MIAMI (CBSMiami) – According to a national study, Miami is among the cities with the worst traffic congestion in the country.
Even though we are all stuck in the gridlock, studies suggest it is women that are most affected by long commutes.
It takes South Florida mom Jennifer Aleman an hour and 45 minutes to drive to and from work every day.
But before she starts the arduous trip, she has to drop off her oldest son at the bus stop at 5:30 a.m. and then make sure her youngest son, Matthew, is fed, homework is done and is ready for school.
He walks to the bus stop after Aleman leaves.
Aleman’s commute begins at 6:15 a.m. when it’s still dark out. When it rains, Aleman’s trip can take as long as two hours and 30 minutes from her home in Homestead to her office at the University of Miami’s medical campus in the city of Miami.
A number of studies over the last decade put Aleman’s plight in a larger context – commuting stresses out women more compared to men.
“Sometimes I’ll be in my car and I just want to go home. I want to turn around and say forget it. I can’t do this today,” said Aleman.
A study out of the U.K. titled “It’s Driving Her Mad” found that women feel the psychological impact of commuting four times as strongly as men.
Dr. Jeff Newport is a psychiatry professor at UM’s Miller School of Medicine.
“It’s more of an issue between mothers and fathers than women versus men,” said Dr.

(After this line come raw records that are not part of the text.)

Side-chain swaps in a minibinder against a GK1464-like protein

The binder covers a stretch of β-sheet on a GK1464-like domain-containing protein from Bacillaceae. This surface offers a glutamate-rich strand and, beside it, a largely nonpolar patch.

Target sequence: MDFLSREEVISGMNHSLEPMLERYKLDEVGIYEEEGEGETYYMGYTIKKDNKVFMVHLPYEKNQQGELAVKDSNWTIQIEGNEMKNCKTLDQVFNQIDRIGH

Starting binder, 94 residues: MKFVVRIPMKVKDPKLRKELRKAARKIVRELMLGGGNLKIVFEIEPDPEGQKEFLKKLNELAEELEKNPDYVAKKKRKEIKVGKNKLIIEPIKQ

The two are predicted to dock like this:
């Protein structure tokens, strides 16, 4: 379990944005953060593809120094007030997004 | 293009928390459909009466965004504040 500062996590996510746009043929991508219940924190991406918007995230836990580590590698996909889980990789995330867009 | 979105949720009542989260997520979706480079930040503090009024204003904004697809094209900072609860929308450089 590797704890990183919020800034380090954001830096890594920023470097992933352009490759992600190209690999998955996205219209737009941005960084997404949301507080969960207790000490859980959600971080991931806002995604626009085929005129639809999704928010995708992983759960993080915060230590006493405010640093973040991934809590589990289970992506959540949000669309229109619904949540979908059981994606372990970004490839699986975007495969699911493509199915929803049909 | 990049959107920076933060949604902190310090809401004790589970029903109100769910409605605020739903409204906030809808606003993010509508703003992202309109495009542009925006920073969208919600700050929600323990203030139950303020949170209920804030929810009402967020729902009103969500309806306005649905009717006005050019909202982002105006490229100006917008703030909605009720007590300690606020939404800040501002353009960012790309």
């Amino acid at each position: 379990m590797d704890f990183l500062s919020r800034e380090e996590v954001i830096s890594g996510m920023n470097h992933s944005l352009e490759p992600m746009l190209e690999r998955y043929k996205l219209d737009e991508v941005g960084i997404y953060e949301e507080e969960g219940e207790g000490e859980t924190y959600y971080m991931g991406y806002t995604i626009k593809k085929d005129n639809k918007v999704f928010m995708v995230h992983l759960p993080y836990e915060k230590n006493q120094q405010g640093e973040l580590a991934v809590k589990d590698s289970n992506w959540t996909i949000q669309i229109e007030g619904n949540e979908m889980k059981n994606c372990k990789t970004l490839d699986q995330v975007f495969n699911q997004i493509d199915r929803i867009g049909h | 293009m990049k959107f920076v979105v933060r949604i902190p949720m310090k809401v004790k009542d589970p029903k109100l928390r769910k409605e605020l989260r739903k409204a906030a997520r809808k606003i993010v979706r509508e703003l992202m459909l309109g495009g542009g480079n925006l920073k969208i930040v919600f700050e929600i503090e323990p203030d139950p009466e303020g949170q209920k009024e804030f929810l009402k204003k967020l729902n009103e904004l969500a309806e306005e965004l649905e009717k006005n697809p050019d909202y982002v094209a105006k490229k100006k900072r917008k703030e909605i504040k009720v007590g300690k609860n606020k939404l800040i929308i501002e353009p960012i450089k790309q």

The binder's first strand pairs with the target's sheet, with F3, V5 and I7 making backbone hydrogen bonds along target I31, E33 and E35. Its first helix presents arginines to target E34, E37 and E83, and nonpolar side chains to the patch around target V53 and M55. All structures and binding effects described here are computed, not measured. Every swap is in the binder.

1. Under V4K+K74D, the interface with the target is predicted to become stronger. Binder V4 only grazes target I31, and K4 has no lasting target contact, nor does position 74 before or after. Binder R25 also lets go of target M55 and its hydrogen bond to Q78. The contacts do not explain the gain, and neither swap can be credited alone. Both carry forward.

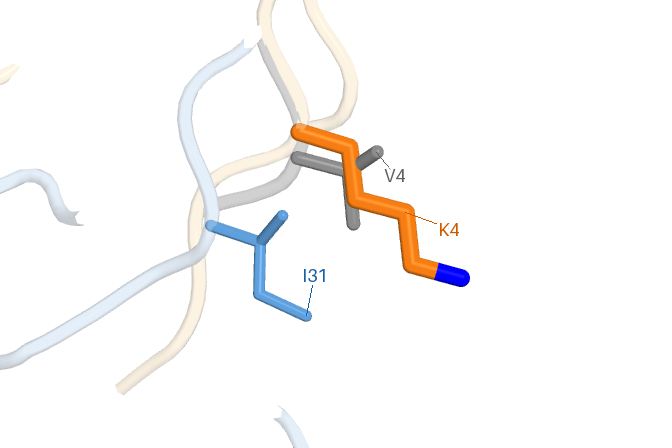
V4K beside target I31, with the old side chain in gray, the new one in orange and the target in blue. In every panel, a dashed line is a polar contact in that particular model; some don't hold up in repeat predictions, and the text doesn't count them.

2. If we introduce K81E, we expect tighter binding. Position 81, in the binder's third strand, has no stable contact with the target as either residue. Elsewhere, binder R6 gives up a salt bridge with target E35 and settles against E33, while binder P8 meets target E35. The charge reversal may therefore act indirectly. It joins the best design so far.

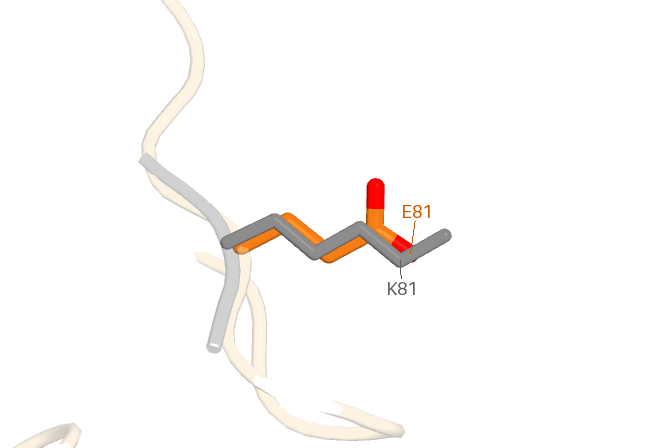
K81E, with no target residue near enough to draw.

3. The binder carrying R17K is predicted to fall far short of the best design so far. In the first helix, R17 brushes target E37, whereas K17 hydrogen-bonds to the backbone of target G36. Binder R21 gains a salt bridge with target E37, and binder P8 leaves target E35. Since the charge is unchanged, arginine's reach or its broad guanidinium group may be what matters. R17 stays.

Newport.
He believes the discrepancy began half a century ago. Following WWII, women entered the work force but never reduced the amount of household responsibilities.

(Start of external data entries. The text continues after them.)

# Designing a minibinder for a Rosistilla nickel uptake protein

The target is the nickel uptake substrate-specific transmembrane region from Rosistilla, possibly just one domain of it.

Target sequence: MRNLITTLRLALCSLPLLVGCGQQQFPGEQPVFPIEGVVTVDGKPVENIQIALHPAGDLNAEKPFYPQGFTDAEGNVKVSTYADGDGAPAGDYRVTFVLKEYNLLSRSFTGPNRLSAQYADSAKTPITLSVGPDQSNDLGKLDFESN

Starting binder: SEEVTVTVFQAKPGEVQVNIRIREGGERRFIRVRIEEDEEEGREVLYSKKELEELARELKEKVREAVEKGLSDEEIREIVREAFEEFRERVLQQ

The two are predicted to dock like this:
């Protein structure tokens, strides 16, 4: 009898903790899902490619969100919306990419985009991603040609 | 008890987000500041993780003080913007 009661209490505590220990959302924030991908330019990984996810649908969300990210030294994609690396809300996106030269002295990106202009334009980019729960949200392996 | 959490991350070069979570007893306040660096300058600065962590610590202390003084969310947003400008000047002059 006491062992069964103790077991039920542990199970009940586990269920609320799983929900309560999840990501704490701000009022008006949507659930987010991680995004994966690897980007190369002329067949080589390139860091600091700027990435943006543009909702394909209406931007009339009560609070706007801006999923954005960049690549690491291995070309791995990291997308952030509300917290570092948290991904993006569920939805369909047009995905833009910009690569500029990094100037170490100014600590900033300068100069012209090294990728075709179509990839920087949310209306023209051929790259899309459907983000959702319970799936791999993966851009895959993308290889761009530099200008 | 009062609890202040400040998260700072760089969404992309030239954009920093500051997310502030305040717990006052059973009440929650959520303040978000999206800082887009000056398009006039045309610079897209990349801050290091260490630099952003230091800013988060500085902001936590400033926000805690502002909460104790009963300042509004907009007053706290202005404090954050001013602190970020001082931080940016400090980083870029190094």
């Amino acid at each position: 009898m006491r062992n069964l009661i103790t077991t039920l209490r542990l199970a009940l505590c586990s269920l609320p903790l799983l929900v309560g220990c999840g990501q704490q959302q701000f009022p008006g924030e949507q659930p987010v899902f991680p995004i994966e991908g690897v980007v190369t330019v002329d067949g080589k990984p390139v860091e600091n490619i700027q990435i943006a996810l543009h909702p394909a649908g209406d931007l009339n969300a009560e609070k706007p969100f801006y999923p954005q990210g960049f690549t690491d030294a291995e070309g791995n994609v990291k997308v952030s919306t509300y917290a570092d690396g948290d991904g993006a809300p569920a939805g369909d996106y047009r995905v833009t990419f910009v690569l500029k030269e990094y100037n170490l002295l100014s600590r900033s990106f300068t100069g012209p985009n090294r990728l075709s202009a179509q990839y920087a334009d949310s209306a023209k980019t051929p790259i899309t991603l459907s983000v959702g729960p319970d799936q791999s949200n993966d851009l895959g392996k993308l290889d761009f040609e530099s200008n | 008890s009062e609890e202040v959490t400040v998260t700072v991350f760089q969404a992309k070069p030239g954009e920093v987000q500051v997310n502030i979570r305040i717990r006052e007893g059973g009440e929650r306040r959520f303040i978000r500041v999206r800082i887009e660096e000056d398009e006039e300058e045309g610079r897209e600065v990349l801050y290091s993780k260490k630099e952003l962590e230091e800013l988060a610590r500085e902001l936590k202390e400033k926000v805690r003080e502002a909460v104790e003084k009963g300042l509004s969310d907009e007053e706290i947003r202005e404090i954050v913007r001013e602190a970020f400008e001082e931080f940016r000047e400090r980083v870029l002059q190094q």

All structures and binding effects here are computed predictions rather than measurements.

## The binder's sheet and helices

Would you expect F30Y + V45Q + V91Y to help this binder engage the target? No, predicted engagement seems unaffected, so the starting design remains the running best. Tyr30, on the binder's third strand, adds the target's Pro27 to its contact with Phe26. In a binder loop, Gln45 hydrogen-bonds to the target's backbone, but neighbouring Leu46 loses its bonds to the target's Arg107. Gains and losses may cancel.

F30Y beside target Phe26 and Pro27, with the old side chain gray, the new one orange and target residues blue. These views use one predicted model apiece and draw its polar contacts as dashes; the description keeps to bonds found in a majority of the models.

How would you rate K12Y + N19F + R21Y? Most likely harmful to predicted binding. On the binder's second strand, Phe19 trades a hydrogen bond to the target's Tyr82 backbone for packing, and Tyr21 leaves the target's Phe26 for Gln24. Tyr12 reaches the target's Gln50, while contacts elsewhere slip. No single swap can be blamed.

“Because of our culture, and the way it has evolved over the years, it does place a disproportional share of the burden upon women,” he said.
Commuting, for women, gets added to an already heavy workload that often includes children and the day-to-day household tasks that come with being a mother.
Aleman said, “I get home and 7 or 7:15 [p.m.] and it’s okay you need to run out and get something for dinner or you need to run out to get something for school for a project for the kids.”
For many women, commuting is not just a matter of getting through rush hour – it’s also running through the list of things that have to get done when they get home.
The study found that even though men still leave earlier, work later and have longer trip times it’s women that are overwhelmed by the bumper to bumper drive.
“When you take the burden of that long drive and place it on the mountain of responsibility that are already being encountered you hit a tipping point,” said Dr. Newport.
He added that tipping point could result in severe anxiety, heart disease and even depression if not checked.
For Aleman, it’s lead to weight gain.
“You’re stuck in a car all day and then you get home and you’re frustrated and maybe you shouldn’t have had that piece of chocolate cake but you just sat in traffic for two hours so you want that piece of chocolate cake or glass of wine or both!” said Aleman.
To avoid the health issues, Newport says to ask for help.
“When responsibilities become unreasonable then your options are basically to delegate those things,” he said.
Pass out the responsibilities to your kids, spouse and family members.